人類修士張了張嘴,最終還是不甘心地帶著人走了。暗界修士得意地笑了笑,也散去了。
凌越松了口氣:“還是天佑隊長厲害,三兩語就解決了。”
珍珍卻站在原地,心里的不安越來越強烈。
這不是天佑的處理方式。
真實的天佑,從來不會這么生硬地套用規則。上次北境發生類似的糾紛,他沒有直接按規定判決,而是先了解了雙方的難處——人類修士急需靈脈救治受傷的同伴,暗界修士則需要靈脈煉制丹藥拯救族人。最后他提出雙方共用靈脈,還主動拿出自己的靈晶補貼雙方,完美地解決了問題。
他總是這樣,看似沉穩,實則內心柔軟,總能看到規則之外的人情冷暖。
可眼前的這個“天佑”,眼里只有冰冷的規則,沒有一絲共情。他像一個設定好程序的機器人,只會機械地執行指令,根本不會考慮當事人的感受。
“珍珍,怎么了?”“天佑”轉過頭,看著她,臉上依舊是溫柔的笑容,可眼神里卻沒有一絲溫度。
“沒什么。”珍珍搖了搖頭,轉身朝著議會走去。
她的腳步有些沉重,心底的懷疑像藤蔓一樣瘋狂生長。
回到議會,珍珍借口去洗手間,離開了議事廳。她走到走廊盡頭的梳妝臺前,想整理一下凌亂的頭發,卻猛地愣住了。
梳妝臺上沒有鏡子。
取而代之的是一塊光滑的木牌,上面刻著簡單的花紋。
這章沒有結束,請點擊下一頁繼續閱讀!珍珍皺起眉頭,心里咯噔一下。她記得很清楚,嘉嘉大廈的洗手間里,一直都有一面黃銅梳妝鏡,是小玲當年搬進來的時候買的。

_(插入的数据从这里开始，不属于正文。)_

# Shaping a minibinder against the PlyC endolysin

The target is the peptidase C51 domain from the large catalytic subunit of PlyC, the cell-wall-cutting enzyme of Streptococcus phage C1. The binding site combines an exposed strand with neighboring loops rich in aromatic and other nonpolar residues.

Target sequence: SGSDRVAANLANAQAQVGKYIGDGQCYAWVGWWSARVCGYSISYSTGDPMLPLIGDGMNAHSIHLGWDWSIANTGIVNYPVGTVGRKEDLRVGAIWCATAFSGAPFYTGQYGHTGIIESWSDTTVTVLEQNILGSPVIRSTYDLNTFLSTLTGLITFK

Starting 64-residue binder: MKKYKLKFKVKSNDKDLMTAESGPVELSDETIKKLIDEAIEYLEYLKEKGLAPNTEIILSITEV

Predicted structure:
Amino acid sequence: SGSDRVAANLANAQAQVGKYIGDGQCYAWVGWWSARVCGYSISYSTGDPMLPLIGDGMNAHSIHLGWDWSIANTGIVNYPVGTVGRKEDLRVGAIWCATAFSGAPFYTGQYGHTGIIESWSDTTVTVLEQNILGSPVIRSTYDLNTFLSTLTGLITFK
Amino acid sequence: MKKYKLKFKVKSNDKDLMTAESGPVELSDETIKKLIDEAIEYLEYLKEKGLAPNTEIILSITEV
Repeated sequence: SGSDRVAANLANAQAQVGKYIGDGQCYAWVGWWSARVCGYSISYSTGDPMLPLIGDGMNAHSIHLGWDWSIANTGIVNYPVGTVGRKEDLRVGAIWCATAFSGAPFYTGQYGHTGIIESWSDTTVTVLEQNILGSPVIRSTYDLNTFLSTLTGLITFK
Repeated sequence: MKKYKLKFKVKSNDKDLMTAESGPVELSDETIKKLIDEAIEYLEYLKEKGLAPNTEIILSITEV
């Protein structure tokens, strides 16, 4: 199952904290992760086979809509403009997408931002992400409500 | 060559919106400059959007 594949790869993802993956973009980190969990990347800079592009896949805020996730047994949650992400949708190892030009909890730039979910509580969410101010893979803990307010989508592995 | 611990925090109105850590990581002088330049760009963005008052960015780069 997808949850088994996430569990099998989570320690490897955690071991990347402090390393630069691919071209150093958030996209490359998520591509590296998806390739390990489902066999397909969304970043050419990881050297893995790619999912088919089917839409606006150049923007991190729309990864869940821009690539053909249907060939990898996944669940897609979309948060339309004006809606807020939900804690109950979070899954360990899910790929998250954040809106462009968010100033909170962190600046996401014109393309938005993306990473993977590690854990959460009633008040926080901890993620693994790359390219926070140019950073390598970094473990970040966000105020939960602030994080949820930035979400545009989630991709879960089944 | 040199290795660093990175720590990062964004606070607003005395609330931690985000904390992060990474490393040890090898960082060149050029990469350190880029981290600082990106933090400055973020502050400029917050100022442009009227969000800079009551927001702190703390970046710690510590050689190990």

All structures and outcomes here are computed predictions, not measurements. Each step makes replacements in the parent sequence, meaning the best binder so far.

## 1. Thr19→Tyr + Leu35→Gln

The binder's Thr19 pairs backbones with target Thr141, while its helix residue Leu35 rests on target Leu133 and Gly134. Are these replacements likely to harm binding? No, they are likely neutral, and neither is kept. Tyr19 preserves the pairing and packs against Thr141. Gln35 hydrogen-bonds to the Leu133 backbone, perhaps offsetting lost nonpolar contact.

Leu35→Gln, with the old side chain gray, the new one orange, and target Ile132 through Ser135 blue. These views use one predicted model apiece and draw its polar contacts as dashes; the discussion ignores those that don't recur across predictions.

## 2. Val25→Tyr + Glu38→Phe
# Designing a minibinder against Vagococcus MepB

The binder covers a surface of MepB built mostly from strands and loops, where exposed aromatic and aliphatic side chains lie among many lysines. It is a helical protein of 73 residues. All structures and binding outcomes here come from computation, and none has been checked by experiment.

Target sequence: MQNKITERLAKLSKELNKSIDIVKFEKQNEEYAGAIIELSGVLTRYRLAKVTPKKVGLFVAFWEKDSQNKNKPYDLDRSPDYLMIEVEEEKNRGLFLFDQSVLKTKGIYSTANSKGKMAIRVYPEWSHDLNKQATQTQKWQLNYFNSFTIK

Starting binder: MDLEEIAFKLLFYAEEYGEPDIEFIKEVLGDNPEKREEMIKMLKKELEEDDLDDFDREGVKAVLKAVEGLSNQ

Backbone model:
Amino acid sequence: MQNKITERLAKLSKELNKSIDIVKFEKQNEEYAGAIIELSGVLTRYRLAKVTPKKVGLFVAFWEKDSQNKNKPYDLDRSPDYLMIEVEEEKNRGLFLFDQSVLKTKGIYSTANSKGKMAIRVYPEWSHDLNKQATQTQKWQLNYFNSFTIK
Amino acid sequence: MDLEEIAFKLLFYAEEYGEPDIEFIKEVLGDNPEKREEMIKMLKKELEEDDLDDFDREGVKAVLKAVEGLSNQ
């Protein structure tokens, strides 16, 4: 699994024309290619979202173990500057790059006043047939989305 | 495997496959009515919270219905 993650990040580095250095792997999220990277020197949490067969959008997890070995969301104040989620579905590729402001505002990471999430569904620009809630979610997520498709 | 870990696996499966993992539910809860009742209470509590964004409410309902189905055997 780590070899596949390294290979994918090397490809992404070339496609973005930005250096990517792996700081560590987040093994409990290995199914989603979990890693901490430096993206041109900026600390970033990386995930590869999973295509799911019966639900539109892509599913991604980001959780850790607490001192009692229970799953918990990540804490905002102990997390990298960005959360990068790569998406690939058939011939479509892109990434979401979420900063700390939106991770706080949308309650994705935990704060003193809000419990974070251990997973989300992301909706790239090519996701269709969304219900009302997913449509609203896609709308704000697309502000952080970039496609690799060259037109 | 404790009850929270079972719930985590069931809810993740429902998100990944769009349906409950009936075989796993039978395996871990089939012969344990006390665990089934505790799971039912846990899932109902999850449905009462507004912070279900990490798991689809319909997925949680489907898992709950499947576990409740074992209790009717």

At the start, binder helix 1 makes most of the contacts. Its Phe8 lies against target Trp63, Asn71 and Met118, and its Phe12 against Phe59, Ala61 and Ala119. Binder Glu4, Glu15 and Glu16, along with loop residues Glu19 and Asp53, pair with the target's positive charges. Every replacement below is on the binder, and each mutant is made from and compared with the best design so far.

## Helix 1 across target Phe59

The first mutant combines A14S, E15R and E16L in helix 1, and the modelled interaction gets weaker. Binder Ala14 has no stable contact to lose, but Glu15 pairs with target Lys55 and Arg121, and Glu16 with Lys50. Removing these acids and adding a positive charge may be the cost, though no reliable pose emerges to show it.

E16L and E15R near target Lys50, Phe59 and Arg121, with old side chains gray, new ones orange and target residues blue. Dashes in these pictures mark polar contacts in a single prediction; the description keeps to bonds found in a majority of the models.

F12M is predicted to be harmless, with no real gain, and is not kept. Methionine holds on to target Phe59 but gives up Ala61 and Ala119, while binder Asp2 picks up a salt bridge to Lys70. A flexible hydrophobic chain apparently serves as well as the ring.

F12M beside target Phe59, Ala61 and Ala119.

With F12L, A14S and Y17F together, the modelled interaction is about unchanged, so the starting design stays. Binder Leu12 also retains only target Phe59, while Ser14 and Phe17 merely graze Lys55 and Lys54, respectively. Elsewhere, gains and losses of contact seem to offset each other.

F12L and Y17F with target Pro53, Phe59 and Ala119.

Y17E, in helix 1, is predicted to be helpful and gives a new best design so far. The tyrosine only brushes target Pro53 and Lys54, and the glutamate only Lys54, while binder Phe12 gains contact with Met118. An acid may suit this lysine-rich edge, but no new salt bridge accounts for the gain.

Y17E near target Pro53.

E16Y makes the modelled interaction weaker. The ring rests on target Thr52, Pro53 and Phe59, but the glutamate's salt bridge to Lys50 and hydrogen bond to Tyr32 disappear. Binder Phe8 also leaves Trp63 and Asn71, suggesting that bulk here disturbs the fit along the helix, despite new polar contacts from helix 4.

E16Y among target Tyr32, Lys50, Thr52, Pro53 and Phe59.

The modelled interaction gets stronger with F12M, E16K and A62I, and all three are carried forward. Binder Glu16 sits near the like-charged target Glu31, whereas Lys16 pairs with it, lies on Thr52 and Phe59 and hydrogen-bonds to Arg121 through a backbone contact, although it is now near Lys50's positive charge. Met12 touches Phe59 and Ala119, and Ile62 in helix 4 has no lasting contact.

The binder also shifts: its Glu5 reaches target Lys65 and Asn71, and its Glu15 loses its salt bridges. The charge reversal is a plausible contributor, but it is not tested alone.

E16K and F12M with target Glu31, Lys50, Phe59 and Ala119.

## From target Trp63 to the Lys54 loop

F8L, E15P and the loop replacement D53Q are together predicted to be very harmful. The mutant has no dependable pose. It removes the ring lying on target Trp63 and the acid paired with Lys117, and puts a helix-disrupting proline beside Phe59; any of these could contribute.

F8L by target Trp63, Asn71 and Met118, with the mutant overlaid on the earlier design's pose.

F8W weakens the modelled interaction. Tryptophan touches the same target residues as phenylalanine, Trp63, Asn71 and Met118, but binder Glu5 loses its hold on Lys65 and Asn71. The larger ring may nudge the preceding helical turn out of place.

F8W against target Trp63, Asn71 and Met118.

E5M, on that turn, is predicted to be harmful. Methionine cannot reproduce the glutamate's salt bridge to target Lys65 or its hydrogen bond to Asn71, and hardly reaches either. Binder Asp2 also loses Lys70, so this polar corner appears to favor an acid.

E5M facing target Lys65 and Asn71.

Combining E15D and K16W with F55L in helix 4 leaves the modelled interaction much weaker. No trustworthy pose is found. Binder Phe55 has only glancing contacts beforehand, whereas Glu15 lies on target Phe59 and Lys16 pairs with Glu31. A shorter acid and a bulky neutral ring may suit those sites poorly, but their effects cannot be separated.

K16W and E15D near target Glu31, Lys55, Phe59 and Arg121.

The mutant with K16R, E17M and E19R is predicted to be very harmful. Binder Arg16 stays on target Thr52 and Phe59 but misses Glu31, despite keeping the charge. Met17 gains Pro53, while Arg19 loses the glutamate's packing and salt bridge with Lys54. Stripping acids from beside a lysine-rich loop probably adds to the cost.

她轉身跑回自己的辦公室,辦公室里也沒有鏡子。她又跑到議會大廳、休息室、護靈者訓練場,甚至跑到街上的商鋪里,找了整整一個時辰。
結果讓她渾身發冷。
整個世界,沒有一面鏡子。
嘉嘉大廈里沒有,議會大廳里沒有,訓練場里沒有,街上的商鋪里也沒有。所有原本應該有鏡子的地方,都被換成了木牌、畫像或者空白的墻壁。甚至連池塘里的水面,都飄著厚厚的落葉和浮萍,看不到一點倒影;光滑的石板地面,也被刻意打磨得粗糙不堪,無法映出人影。